An American River: Discourses of Ecocatastrophe, Sustainability, and Belonging in the Potomac River and Beyond is a queer ecological intervention in American, Queer, Trans(Gender), and Popular Culture Studies. It critiques the primary reliance on the category of culture to analyze the ways media, science, public policy, and the state make knowledge assumptions about sex, gender, and reproduction to construct stories about environmental catastrophe, species, and kind. Transdisciplinary methods are used to uncover the ecologies, relations, adaptations, and resiliencies that might not otherwise be possibly investigated and known, and challenge conventional popular discourses of environmentalism and conservation in an effort to create the intellectual equivalent of biodiversity.

Three distinct but interrelated cases are considered.
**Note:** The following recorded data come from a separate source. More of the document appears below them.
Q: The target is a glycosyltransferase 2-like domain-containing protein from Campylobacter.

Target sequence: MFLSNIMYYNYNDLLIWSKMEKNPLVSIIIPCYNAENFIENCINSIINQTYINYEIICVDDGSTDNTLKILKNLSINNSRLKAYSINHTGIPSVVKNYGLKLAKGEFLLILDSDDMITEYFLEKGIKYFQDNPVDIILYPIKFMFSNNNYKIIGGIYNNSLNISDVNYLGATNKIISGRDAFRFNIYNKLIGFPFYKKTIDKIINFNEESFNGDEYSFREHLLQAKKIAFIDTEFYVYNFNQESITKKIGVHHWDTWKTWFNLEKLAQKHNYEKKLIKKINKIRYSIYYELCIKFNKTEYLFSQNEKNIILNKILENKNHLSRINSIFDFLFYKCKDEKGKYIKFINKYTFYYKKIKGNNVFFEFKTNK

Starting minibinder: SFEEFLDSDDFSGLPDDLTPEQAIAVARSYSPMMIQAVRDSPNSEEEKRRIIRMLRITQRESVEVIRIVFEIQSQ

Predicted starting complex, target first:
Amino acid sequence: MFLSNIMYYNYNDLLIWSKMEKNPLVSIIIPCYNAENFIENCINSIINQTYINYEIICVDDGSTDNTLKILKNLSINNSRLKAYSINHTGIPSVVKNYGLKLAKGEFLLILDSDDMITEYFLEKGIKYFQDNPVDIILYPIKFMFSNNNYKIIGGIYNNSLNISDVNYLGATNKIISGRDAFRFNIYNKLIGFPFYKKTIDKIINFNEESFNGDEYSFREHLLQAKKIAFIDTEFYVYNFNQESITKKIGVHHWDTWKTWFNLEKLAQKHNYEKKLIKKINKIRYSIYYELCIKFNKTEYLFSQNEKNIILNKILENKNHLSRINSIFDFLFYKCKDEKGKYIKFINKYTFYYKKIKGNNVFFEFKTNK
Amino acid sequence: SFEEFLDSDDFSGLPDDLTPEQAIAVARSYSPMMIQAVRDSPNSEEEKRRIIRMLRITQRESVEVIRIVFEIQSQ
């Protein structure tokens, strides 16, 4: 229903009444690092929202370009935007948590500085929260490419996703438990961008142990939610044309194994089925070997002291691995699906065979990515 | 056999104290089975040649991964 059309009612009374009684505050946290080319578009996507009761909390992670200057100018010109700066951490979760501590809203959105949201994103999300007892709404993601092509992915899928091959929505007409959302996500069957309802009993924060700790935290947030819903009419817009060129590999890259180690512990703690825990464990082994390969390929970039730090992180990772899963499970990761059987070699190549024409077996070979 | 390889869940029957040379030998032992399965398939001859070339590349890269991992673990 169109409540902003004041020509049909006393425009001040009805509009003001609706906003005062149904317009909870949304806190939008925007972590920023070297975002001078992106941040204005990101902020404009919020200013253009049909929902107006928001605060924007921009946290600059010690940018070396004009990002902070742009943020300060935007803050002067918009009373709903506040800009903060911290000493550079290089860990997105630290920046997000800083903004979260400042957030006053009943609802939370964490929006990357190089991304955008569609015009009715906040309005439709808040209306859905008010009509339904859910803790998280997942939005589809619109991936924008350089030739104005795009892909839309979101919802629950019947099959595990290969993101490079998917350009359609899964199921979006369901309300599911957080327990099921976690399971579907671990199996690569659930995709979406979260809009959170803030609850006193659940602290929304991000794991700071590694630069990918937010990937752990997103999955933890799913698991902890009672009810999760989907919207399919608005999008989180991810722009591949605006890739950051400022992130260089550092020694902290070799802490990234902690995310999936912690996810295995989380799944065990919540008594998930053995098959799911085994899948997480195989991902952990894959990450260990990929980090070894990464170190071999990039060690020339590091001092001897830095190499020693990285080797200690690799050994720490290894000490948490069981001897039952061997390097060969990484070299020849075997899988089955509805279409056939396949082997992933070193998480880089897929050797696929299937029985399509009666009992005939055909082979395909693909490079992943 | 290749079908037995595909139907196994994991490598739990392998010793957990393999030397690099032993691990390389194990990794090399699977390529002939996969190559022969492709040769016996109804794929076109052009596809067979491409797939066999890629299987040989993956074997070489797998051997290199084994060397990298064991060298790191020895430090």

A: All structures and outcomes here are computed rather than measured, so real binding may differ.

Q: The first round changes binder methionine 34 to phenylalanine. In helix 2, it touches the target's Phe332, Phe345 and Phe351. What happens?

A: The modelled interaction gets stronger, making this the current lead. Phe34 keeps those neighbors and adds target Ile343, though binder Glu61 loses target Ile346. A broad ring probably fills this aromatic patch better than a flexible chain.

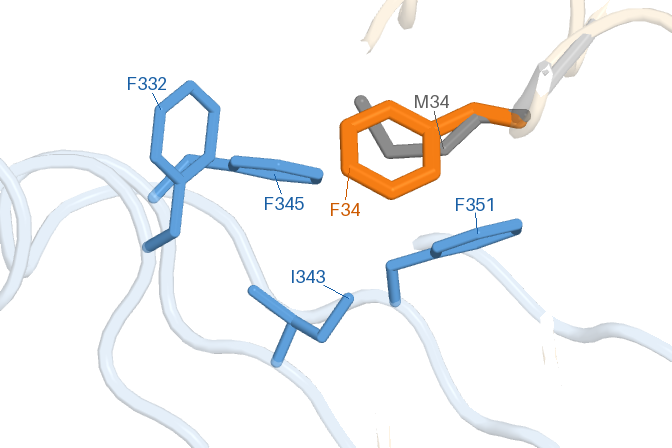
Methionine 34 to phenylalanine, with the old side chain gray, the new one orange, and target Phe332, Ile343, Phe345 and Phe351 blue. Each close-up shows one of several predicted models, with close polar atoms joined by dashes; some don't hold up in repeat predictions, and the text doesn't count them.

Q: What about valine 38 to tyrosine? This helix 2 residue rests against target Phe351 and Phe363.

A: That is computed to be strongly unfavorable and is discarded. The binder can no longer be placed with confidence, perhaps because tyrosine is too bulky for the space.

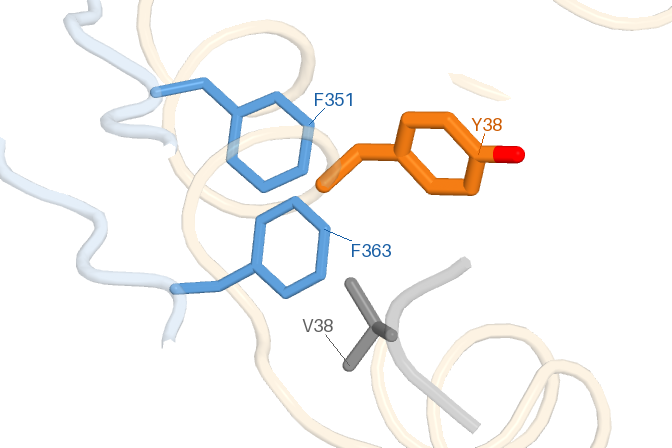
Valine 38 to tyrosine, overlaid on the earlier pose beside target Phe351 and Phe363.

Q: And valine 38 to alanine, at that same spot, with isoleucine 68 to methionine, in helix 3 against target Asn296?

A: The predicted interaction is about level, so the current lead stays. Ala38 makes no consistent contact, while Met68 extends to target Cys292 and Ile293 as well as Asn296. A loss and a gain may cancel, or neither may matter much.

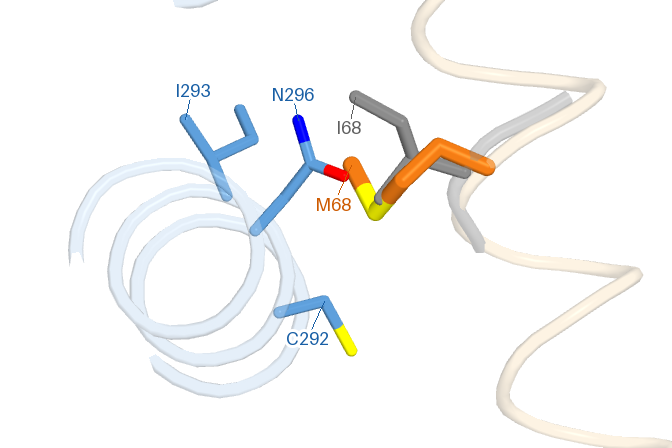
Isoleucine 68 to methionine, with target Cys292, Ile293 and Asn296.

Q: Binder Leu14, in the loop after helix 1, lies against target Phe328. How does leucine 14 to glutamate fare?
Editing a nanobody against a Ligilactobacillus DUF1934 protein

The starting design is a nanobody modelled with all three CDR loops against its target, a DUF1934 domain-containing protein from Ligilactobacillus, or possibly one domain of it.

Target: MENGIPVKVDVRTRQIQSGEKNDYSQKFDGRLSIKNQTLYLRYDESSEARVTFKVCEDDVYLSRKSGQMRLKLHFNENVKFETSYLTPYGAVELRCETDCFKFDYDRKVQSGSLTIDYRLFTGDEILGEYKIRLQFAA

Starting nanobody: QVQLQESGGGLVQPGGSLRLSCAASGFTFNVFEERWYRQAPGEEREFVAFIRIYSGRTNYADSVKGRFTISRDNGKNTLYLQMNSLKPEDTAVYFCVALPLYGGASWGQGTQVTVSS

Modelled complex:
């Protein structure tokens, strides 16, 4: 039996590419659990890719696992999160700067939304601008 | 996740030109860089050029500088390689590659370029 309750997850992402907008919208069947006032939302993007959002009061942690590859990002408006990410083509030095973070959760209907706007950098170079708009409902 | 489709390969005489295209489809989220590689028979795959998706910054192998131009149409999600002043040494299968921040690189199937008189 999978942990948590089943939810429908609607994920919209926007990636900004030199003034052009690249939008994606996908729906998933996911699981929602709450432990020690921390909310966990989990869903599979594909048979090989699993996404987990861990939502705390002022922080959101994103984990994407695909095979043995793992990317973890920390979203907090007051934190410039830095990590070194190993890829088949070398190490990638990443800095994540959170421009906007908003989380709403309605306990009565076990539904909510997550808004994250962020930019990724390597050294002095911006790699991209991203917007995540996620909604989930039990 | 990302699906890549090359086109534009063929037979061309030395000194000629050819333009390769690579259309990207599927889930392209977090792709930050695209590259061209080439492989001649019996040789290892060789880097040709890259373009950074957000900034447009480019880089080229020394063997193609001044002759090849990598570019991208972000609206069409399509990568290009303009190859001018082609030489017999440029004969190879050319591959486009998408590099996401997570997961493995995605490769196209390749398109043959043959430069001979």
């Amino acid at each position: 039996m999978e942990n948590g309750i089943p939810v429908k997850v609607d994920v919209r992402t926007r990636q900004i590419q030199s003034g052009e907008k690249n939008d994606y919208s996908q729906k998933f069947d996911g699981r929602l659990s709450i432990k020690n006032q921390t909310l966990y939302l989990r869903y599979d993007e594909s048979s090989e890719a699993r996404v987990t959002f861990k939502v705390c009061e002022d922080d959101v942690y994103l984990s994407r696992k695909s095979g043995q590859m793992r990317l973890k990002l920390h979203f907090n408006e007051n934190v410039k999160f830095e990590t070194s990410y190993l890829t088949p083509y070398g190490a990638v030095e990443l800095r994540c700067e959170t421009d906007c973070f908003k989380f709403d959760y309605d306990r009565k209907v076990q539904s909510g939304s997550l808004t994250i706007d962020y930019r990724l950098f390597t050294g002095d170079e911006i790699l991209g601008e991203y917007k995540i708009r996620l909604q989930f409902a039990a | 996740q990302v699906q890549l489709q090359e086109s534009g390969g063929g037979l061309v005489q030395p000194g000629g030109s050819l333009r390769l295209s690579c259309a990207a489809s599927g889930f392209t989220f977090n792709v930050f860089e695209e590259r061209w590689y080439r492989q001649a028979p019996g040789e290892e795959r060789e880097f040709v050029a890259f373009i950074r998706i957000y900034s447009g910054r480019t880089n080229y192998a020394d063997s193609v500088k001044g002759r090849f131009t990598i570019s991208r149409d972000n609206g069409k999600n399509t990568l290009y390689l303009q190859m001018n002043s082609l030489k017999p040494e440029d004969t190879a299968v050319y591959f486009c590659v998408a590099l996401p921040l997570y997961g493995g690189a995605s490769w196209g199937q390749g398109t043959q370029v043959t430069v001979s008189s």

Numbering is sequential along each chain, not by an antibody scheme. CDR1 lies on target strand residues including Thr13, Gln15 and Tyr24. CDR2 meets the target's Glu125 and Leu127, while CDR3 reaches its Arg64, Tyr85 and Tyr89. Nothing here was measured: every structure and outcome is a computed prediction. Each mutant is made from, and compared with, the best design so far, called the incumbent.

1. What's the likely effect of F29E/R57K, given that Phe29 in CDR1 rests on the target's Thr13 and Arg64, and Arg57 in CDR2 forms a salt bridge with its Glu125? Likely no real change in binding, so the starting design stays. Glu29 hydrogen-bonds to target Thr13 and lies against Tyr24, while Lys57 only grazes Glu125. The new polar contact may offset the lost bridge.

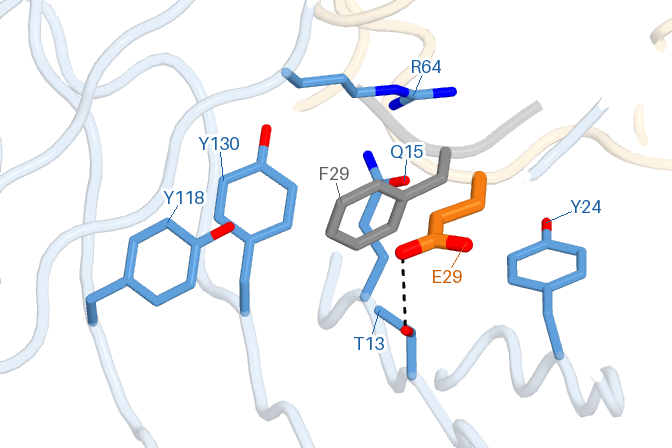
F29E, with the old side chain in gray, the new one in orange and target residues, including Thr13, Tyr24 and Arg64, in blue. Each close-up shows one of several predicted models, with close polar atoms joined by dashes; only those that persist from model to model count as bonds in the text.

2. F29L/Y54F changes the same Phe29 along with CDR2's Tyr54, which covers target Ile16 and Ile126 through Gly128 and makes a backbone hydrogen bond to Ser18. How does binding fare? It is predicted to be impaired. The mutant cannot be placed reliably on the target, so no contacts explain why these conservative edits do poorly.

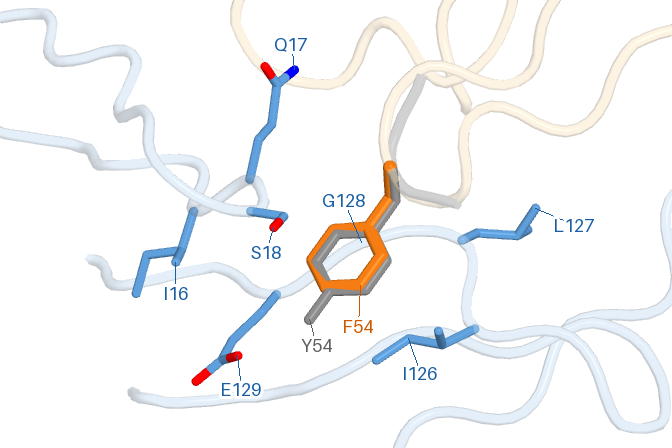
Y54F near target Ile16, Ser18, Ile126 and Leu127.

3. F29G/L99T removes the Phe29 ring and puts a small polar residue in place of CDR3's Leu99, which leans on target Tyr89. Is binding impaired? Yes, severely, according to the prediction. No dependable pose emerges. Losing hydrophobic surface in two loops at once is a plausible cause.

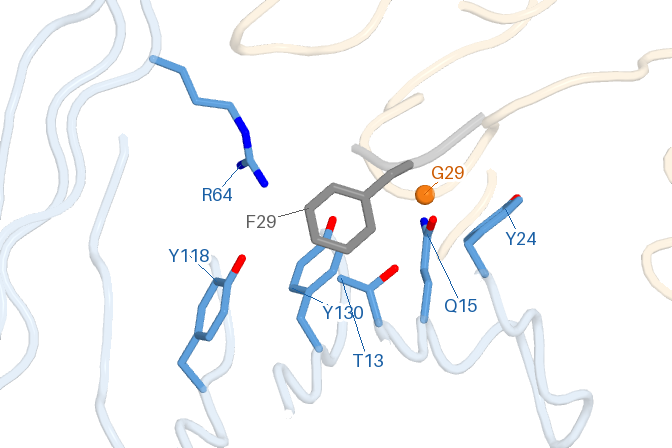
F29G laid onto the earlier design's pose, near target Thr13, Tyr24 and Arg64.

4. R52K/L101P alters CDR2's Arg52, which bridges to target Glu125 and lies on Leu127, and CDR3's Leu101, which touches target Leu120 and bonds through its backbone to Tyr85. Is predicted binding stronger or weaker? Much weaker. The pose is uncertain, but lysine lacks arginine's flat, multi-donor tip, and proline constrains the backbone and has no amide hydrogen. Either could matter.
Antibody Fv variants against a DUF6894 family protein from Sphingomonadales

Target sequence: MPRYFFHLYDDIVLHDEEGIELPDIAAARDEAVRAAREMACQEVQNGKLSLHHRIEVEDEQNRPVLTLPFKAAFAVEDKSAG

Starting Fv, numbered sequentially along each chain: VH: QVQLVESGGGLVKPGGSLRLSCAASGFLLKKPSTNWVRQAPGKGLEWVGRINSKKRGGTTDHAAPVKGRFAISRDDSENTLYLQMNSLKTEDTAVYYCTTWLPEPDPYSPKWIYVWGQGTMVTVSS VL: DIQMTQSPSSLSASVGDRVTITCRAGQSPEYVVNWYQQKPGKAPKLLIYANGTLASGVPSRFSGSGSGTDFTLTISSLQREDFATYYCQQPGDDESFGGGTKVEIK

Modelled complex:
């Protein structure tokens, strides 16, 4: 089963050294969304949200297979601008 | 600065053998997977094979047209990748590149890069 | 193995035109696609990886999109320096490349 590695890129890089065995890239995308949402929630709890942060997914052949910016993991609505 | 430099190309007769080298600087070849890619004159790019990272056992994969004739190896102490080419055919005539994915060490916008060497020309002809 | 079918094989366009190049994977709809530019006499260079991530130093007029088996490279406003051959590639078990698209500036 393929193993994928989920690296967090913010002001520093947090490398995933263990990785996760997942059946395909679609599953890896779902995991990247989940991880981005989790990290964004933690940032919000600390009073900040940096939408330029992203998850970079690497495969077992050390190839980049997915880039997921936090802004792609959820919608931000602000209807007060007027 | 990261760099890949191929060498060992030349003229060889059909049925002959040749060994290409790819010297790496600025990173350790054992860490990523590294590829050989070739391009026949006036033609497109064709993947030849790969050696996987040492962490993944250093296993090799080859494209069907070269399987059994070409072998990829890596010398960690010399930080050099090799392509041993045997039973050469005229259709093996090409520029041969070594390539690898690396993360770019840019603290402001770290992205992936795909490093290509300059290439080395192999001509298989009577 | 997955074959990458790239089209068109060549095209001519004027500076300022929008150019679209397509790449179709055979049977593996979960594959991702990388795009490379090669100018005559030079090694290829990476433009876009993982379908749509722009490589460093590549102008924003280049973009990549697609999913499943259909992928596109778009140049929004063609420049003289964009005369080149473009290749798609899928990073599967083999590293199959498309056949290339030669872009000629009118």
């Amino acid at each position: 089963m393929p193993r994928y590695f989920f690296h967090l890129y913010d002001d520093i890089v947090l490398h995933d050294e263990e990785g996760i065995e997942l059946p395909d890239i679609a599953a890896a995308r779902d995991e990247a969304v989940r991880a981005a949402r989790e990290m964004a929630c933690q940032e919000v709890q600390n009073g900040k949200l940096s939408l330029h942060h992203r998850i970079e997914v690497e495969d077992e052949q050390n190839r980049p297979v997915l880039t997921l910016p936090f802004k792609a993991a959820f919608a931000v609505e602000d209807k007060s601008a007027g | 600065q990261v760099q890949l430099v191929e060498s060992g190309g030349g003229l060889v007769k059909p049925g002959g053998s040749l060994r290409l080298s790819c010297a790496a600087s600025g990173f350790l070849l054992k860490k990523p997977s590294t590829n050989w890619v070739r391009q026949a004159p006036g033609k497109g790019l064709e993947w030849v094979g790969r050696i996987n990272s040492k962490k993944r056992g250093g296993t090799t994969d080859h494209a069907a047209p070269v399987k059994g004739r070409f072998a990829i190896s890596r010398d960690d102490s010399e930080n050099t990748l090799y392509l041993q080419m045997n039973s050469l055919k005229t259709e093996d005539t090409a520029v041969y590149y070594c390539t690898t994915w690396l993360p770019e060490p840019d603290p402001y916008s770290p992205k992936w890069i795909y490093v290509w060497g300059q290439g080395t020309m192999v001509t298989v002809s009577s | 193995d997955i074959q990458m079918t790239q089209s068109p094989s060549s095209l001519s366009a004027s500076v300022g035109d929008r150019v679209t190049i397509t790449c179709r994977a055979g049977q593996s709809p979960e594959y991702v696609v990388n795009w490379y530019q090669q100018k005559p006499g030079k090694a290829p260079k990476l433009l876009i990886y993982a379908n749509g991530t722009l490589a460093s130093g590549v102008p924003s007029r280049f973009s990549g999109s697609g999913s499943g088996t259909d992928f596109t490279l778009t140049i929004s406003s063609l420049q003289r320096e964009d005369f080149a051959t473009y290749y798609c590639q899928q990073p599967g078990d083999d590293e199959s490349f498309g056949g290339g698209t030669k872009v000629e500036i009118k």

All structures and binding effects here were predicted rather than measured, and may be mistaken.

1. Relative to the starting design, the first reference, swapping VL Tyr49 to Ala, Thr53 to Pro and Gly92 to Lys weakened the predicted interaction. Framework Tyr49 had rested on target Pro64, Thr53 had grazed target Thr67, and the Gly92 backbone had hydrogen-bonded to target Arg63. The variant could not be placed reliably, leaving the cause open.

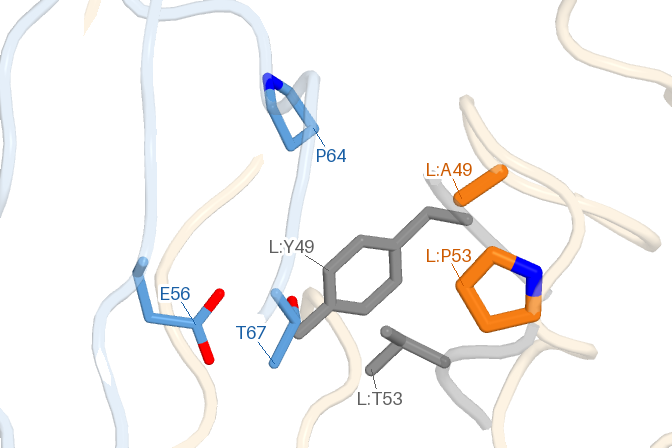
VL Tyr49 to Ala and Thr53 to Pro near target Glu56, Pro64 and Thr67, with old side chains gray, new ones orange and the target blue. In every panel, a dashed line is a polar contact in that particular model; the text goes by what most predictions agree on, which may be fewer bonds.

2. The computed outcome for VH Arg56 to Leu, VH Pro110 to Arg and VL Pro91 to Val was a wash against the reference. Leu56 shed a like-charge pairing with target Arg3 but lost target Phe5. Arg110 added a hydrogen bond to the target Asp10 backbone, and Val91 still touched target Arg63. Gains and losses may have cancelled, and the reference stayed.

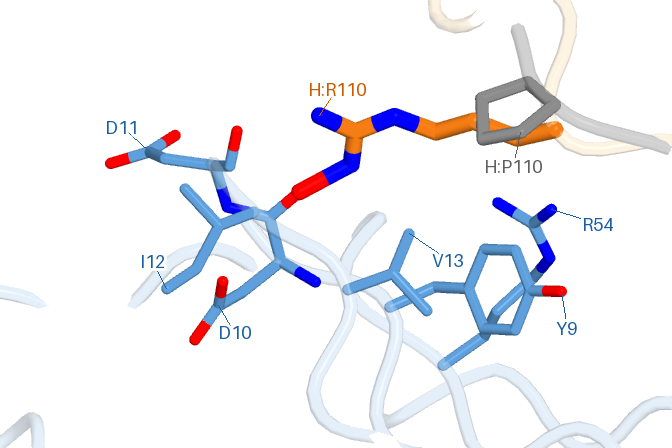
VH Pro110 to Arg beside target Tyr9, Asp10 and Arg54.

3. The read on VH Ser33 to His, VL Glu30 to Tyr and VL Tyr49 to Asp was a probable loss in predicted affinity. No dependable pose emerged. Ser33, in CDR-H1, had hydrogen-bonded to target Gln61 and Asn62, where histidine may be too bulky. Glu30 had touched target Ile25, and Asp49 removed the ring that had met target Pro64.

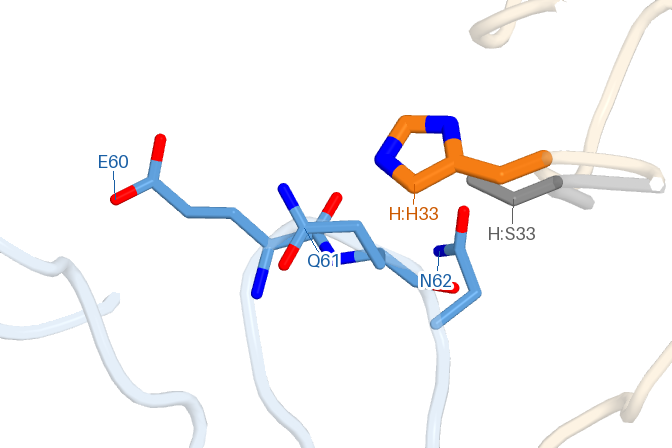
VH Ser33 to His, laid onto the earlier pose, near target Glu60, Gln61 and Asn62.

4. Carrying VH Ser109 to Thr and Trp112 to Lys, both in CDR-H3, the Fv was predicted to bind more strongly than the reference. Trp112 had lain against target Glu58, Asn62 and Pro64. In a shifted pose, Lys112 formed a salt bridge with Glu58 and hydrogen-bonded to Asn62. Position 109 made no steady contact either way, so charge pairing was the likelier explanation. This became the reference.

First, an examination of the Theodore Roosevelt Memorial Island interrogates how sex, gender and reproduction were intimately tied to discourses of wilderness, nature and nation, and the ways in which those concepts have been sanitized for consistency with modern sensibilities about an appropriate memorial for an “environmental” president. Next, a consideration of the popular discourse around the emergence of “transgender fish” in the Potomac River leads to an analysis of how trans-related language and concepts can be used to enrich human understanding of transformations and interactions across ecologies, species, and populations. I offer “interdependent ecological transsex” as a term broadly defined through a hormonal, metabolistic, and adaptive prism to imagine other bodies—not just transsexual human bodies, but fish, bodies of water, and any other kind of body that experiences change in relation to a larger ecology. Third, I examine the possibilities for queering agriculture, or envisaging alternatives to mainstream rhetorics of agriculture, food security, and farming.

An American River concludes arguing human knowledge about nature, environmentalism, race, reproduction, and transsexuality is laden in antroheterocentric assumptions about progress, degeneracy, and evolution that is problematic for ethically and equitably addressing social and environmental problems. A queer eco ethic is presented to offer ways humans might begin to imagine nature and the environment differently.